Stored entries
*** Begin section ***

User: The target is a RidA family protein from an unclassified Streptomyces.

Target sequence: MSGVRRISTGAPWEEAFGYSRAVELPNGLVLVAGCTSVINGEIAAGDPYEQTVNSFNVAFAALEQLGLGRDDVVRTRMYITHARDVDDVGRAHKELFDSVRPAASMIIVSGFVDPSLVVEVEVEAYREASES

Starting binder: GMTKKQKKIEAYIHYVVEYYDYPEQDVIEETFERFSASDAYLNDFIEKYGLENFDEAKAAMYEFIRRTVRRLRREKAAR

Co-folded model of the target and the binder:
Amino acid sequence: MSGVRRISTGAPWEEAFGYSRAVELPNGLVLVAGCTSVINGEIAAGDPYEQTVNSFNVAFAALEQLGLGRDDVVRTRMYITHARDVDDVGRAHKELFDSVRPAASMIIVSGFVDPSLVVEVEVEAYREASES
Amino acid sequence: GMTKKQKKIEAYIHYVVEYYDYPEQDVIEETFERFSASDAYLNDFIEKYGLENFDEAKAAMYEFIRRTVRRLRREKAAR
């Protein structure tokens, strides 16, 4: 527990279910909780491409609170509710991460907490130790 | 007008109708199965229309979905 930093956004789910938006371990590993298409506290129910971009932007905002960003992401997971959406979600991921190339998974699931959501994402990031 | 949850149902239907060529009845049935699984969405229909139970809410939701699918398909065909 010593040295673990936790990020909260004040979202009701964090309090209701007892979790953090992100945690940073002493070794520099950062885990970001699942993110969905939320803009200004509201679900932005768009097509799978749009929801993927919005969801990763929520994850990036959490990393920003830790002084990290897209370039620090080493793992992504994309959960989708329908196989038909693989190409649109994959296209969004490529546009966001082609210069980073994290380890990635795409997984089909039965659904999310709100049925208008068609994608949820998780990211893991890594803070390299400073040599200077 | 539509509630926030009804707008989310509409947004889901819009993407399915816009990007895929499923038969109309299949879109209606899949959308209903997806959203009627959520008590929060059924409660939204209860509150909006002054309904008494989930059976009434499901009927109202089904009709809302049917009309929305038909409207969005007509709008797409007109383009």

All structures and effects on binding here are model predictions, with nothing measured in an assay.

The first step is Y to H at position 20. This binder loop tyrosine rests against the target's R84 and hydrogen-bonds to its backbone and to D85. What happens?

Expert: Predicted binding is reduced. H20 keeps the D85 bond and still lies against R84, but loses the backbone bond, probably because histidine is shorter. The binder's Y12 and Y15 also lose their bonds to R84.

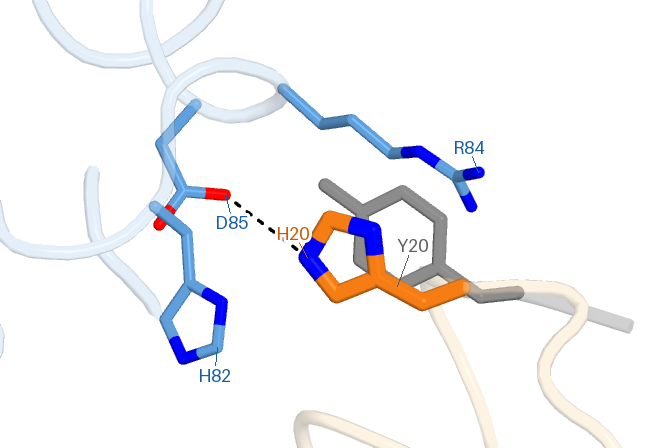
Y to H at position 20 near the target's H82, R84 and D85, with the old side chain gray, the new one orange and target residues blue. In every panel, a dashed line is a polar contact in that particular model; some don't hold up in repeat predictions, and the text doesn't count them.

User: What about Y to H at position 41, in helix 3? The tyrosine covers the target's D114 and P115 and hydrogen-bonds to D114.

*** End section ***

What this task involves :: Find the lines above that contain the word "MSGVRRISTGAPWEEAFGYSRAVELPNGLVLVAGCTSVINGEIAAGDPYEQTVNSFNVAFAALEQLGLGRDDVVRTRMYITHARDVDDVGRAHKELFDSVRPAASMIIVSGFVDPSLVVEVEVEAYREASES" and copy each one.

Output for this exercise ::
Target sequence: MSGVRRISTGAPWEEAFGYSRAVELPNGLVLVAGCTSVINGEIAAGDPYEQTVNSFNVAFAALEQLGLGRDDVVRTRMYITHARDVDDVGRAHKELFDSVRPAASMIIVSGFVDPSLVVEVEVEAYREASES
Amino acid sequence: MSGVRRISTGAPWEEAFGYSRAVELPNGLVLVAGCTSVINGEIAAGDPYEQTVNSFNVAFAALEQLGLGRDDVVRTRMYITHARDVDDVGRAHKELFDSVRPAASMIIVSGFVDPSLVVEVEVEAYREASES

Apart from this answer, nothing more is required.